Note: This post was originally published on Purple Day, March 26, 2017.
Today is Purple Day, an international epilepsy awareness day. In honor of that, a number of us epilepsy bloggers have devoted today’s blog entries to talking about our coming to terms with epilepsy, and what it has done to us and for us.
Emily, for example, has done some amazing fundraising, gone wing-walking and all that. Sam and Faye have been raising some amazing kids – and Sam is getting herself through nursing school. I haven’t done anything like that. And there are more of us doing these blogs as well. These ladies, half my age, have done things because of epilepsy that I probably never would do. I don’t really feel that epilepsy has pushed me to do things that I wouldn’t have; maybe I’m just not that kind of person.
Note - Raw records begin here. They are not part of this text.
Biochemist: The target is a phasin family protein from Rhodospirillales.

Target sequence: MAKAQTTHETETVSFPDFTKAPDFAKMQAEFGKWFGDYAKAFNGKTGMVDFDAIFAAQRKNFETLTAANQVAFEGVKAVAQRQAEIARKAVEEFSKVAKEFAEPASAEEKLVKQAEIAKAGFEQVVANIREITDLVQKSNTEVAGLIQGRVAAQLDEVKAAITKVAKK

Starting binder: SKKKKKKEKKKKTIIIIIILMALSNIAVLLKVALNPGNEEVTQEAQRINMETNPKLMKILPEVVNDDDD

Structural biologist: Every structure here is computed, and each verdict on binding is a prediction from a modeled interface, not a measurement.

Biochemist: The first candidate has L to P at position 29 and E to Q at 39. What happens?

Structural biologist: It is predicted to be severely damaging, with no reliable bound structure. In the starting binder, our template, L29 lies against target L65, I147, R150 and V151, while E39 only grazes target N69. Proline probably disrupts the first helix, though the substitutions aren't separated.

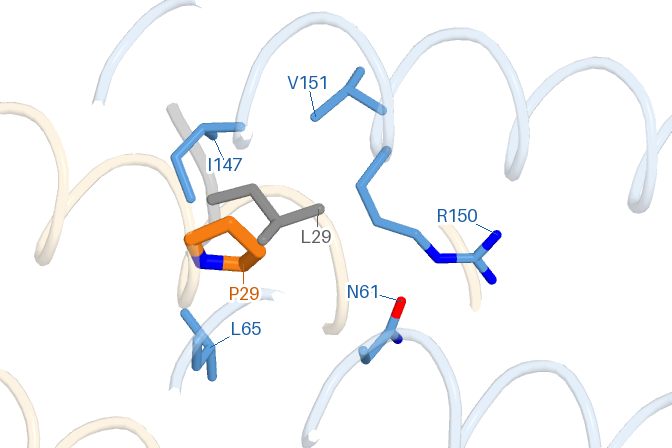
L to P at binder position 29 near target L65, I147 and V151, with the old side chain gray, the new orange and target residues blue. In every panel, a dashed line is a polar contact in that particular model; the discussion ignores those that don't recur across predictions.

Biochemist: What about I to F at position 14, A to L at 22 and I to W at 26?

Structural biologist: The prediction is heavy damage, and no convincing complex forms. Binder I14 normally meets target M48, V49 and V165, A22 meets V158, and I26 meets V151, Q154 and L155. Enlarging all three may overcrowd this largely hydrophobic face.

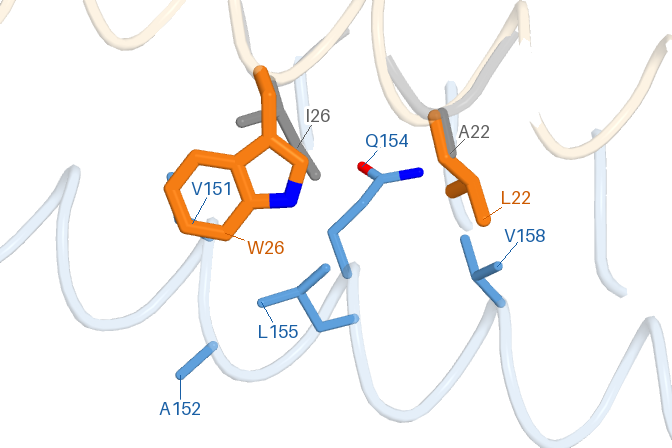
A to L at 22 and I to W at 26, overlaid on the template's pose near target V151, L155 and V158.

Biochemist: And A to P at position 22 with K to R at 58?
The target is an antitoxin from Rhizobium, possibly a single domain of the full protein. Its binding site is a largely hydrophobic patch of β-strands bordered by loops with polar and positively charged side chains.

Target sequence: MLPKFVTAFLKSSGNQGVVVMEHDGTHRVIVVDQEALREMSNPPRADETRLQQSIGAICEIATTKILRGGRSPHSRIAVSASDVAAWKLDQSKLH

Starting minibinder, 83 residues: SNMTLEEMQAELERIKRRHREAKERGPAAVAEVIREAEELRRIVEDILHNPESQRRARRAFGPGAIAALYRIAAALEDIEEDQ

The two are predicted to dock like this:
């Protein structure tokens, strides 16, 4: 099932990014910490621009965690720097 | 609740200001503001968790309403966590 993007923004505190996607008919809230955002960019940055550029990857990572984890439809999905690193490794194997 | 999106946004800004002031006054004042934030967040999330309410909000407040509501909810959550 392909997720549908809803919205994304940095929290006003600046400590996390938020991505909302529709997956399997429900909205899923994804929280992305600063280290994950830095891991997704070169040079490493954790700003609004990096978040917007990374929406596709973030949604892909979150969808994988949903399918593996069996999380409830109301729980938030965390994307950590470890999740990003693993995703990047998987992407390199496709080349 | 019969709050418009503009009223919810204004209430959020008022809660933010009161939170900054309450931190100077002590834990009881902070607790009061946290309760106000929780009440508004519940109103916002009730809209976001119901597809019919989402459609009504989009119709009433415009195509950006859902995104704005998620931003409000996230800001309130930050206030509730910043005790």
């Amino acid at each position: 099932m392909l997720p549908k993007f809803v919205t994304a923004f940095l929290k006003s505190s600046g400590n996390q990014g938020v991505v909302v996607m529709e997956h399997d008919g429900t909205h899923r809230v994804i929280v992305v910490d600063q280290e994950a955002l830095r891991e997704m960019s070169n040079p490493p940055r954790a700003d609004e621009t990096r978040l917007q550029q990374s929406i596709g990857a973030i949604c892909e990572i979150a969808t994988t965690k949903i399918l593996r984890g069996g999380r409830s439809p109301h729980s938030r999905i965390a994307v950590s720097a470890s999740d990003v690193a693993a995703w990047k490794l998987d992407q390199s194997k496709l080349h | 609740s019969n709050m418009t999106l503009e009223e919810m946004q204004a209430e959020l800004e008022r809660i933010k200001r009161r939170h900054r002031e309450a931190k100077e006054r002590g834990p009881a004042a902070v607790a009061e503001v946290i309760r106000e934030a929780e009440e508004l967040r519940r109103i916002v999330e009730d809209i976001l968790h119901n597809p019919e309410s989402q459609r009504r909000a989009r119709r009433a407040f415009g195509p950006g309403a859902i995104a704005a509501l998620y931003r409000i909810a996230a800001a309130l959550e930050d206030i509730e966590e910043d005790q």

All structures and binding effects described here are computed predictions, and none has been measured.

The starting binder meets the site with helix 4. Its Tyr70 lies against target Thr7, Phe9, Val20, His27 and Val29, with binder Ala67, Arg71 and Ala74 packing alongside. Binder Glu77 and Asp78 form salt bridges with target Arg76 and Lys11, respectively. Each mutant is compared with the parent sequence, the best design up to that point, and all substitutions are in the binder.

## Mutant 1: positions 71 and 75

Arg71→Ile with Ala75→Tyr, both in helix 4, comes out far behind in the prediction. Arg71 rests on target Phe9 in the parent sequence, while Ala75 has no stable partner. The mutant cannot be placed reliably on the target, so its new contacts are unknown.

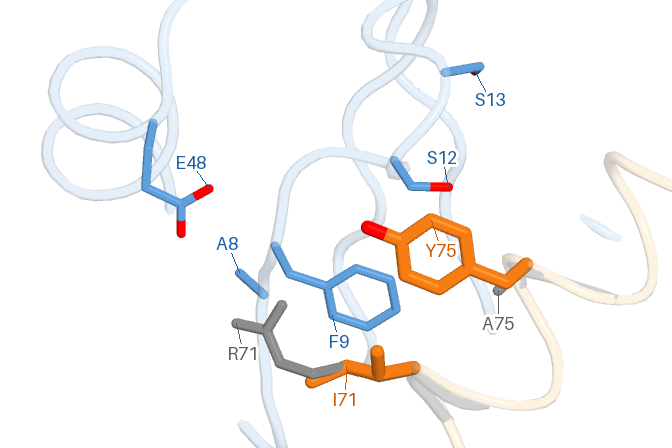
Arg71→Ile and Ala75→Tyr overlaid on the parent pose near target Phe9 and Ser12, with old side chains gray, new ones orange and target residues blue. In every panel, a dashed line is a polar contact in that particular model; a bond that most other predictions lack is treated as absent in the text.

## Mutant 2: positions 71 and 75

But what has changed because of the epilepsy? I’ve become less afraid of talking about myself because I’ve become more accepting of myself. “I yam who I yam,” as the old Popeye cartoon used to say, and it’s not going to change. And if people need to know about epilepsy for my health to be protected, they need to know.
I’ve discovered some amazing friends. Morgan works with me and lives a few minutes away. She drove me to and from work for months after I did a medication change. She’s a really great person. I didn’t know that before. My wife and I will be at her wedding. (Once she picks a date, that is!)
I know a lot more than I did – about how the brain works, about biochemistry, and about how accepting people can be if you give them a chance. People are on the whole a lot better than I used to be afraid they were.
“Regrets? I’ve had a few” – I won’t be able to go scuba diving. Or fly a fighter plane. Or a few other things, probably. But overall? It’s been good. I’m not afraid of my epilepsy any more. I’m not angry at God anymore. I’m just me, here as I am. Epilepsy is one of my gifts. It’s up to me to see how to use it.